Chevrolet's ad for the 2015 Colorado has claimed the title of America's Most Toxic Car Ad — but it's only the tip of a much larger toxic iceberg.
In a decisive championship win, this bad ad won 64 percent of the vote over a rival Dodge spot, and pretty much lost whatever respect Chevy might have had from the Streetsblog audience.
And in a way, it's not much of a surprise — because it's basically a look under the hood of how all automakers manipulate their customers into buying machines that kill.
Of course, car ads alone aren't the only reason why Americans choose vehicles that are designed to kill, dominate, and protect their occupants at the expense of everyone else on the road, even when ending the megacar arms race would make everyone safer.
But U.S. automakers like Chevrolet (and its parent company, General Motors) are all too aware of the toxic, macho, and deeply autocentric world their customers live in — because they spend more than $71 million a year to create it. (And yes: that's before the roughly $35 billion they spend on ads alone.)
They know their customers live in a country where national design manuals literally mandate that roads be built to prioritize driver speed over all road users' safety, where often their best chance of survival is to shelter themselves in the biggest, most heavily armored vehicles they can afford.
They know their customers live in cities and towns where decades of bad land use and transportation policy have rendered their very ability to participate in society contingent upon access to a private automobile — particularly if they live in communities of color that have been deliberately sundered by highways.
They know their customers were raised in a toxic culture where every American resident is subjected to constant material reminders of their place in the hierarchies of white supremacy, hetero-patriarchy, and vast income inequality, and how profoundly vulnerable that makes them to being sold on a lie that promises them any kind of power — even if, at the end of the day, that power is nothing more than horsepower.

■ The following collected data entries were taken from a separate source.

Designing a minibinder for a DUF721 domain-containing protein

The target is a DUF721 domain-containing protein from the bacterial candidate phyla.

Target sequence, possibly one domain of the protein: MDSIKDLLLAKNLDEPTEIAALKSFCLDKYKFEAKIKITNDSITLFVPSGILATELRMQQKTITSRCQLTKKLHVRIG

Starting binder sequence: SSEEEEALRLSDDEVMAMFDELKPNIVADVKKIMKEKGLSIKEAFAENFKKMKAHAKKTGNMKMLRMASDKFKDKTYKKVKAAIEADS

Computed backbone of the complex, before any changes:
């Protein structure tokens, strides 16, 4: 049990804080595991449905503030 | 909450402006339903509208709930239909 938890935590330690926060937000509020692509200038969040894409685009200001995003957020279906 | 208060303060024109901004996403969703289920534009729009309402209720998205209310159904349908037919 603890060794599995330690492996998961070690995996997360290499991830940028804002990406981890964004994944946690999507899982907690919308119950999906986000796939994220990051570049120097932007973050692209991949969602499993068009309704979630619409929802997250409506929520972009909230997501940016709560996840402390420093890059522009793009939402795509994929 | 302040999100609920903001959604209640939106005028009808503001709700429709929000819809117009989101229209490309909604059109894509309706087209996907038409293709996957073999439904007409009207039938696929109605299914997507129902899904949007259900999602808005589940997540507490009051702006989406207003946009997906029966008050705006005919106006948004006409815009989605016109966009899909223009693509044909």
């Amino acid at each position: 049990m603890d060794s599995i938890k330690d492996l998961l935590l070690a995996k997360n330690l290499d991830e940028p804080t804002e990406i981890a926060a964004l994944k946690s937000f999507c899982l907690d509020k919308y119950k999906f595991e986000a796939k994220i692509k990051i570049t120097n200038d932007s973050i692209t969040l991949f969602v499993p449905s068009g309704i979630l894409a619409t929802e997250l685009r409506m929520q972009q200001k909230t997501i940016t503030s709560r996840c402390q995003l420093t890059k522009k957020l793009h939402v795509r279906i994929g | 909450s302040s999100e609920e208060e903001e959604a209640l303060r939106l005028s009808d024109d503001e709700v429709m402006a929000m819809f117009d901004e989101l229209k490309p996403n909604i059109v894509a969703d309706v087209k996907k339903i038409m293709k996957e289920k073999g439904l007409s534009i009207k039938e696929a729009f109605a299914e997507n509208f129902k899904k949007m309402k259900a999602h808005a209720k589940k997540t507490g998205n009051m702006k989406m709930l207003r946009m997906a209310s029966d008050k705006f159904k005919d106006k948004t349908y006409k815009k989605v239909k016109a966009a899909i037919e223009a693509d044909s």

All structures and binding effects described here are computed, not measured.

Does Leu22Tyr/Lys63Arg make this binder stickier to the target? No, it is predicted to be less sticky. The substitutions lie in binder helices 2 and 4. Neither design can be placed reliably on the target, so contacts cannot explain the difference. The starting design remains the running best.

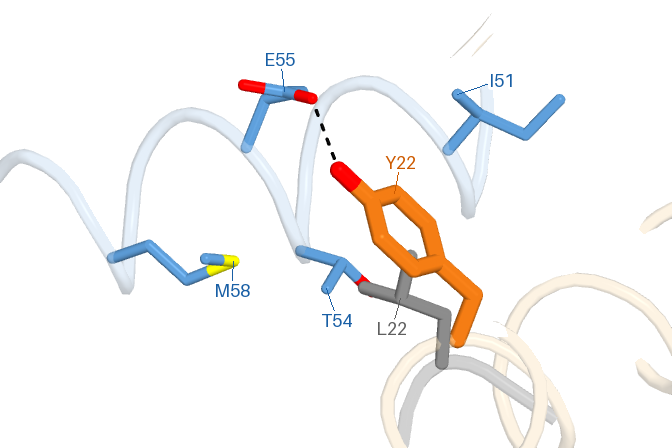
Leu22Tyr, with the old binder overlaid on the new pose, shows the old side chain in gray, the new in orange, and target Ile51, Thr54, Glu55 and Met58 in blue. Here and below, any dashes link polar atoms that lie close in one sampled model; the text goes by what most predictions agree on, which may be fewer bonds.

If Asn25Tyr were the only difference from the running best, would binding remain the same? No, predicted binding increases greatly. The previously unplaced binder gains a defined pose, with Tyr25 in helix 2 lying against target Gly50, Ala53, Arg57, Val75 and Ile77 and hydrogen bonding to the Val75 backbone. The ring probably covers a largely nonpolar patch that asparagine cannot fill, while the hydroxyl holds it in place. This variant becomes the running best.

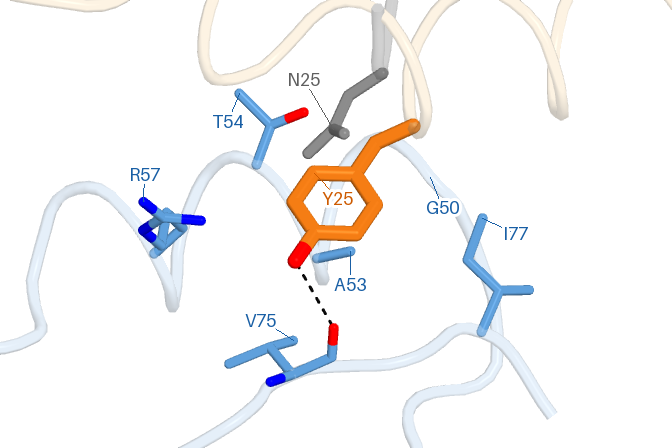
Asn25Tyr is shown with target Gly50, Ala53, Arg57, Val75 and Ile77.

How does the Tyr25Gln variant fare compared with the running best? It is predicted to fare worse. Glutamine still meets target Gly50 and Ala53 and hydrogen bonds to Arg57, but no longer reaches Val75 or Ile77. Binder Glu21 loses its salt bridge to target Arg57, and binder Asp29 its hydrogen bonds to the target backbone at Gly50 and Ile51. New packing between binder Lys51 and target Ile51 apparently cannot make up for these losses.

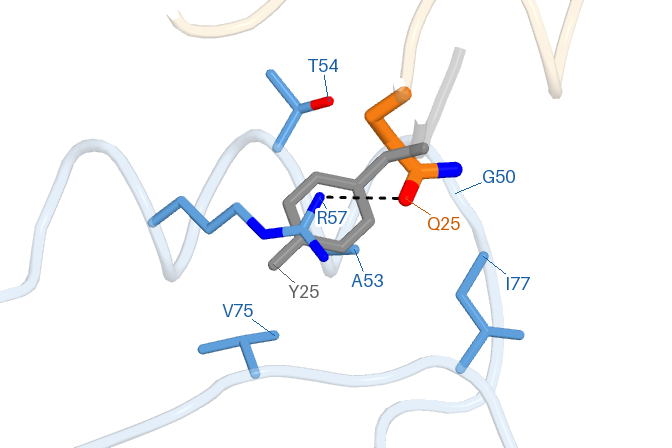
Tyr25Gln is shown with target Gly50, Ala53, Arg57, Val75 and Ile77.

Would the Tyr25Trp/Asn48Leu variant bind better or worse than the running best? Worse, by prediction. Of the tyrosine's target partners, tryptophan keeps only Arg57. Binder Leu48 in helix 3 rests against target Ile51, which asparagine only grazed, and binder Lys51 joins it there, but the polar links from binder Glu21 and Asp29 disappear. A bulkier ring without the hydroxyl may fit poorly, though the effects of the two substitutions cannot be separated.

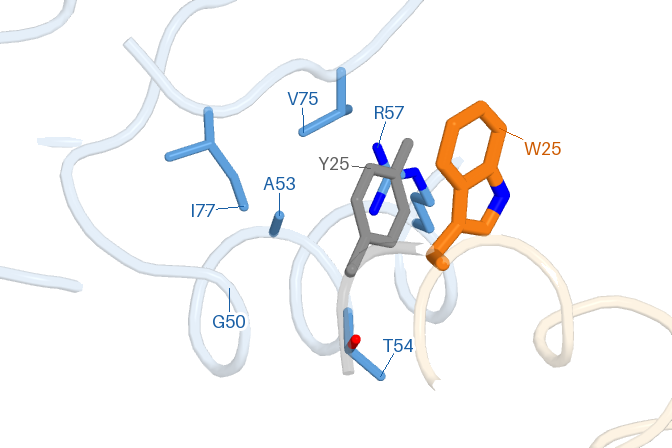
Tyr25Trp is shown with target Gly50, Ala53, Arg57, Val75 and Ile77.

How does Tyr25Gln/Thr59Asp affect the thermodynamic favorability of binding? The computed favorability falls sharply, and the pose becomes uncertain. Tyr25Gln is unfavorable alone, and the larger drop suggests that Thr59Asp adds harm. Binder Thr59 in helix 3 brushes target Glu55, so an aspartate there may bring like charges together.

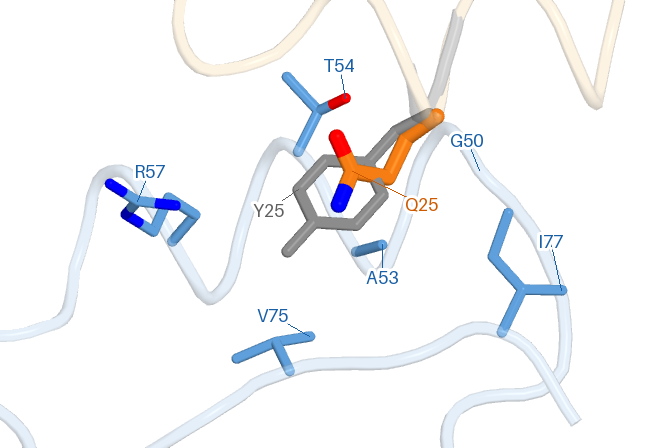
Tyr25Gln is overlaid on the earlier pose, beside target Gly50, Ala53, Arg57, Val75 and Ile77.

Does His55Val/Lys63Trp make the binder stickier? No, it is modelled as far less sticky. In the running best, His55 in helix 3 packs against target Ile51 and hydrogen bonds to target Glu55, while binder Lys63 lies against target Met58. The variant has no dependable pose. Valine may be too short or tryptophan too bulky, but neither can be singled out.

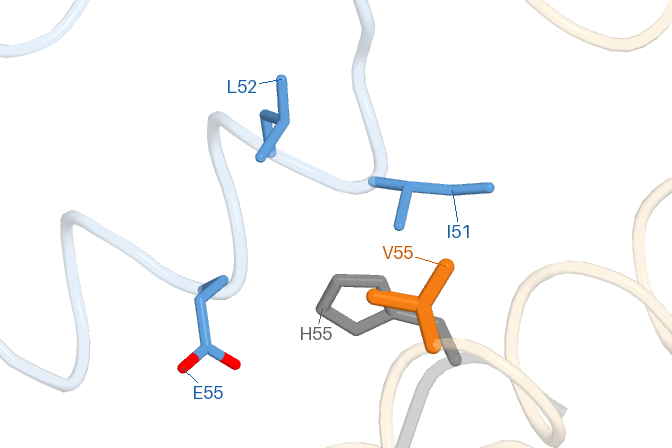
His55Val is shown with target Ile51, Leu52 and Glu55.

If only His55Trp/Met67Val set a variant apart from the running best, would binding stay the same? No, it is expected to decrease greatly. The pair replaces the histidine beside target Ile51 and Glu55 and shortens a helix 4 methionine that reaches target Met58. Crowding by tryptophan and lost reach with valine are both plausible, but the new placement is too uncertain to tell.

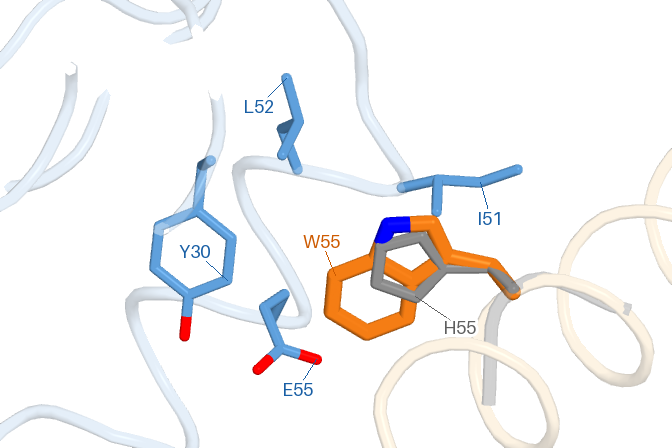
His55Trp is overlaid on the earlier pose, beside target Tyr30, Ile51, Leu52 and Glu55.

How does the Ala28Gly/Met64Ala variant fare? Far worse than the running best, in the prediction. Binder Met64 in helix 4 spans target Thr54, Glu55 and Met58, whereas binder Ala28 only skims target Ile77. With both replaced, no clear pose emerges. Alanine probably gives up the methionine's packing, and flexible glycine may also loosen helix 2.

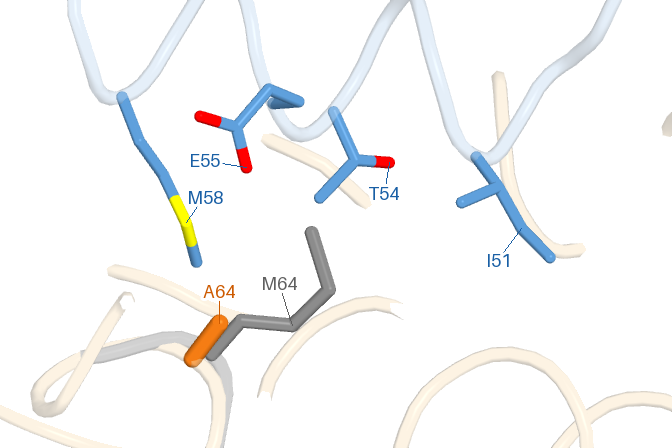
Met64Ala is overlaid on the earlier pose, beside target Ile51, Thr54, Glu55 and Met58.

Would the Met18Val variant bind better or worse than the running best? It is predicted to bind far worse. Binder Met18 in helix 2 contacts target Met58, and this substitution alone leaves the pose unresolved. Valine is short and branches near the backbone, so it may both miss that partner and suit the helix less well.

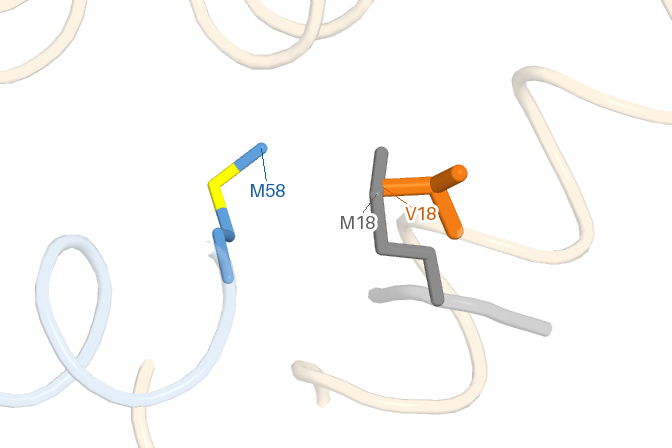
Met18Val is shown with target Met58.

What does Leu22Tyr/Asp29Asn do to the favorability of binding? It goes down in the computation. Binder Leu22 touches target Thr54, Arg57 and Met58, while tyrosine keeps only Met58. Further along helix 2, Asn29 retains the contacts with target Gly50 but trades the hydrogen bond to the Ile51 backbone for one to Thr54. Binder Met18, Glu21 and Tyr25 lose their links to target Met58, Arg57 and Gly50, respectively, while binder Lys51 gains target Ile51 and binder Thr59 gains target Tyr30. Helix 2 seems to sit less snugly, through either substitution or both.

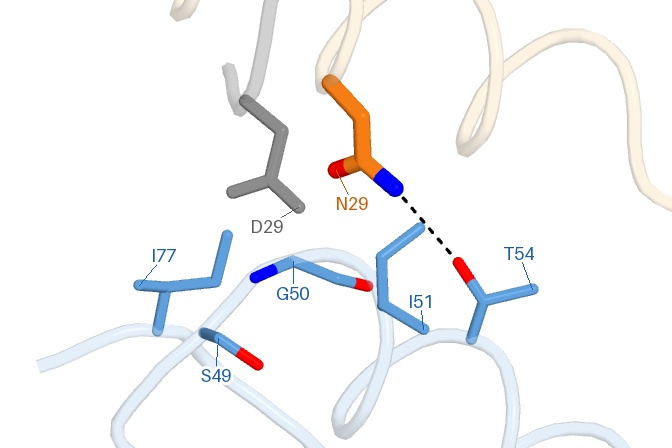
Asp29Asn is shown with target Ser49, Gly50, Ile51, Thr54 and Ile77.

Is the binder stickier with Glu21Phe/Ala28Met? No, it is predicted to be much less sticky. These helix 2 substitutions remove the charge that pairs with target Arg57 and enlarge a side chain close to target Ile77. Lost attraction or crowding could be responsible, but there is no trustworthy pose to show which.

But unlike the other industries that have fallen under the scrutiny of consumer protection advocates, like tobacco companies, the primary victims of toxic car ads aren't always the consumers themselves. They're the pedestrians those drivers strike in crosswalks, the cyclists they side-swipe on curbs, the children and wheelchair users they mow down because their hoods are too high to see the road right in front of them. They're the victims of the reckless behavior of drivers across all modes — recklessness which features prominently in roughly half of U.S. car ads, and which researchers say toxic ads can actually inspire behind the wheel in the real world.
At the very minimum, auto advertisers should be forbidden from depicting drivers speeding, swerving, running lights, drag racing through downtowns (yes, even if they're empty), trusting an unproven driver assistance system to protect their fellow road users, or doing anything else that they know is likely to kill in the real world. No microscopic disclaimer text. No unabashed celebrations of roadway aggression.
But here's the hard truth: until walking, biking, micromobility, transit, and using assistive devices to get around are every bit as appealing as a hulking Chevy truck, car violence will likely continue.
And that means fixing our toxic car ads is the very least we can do.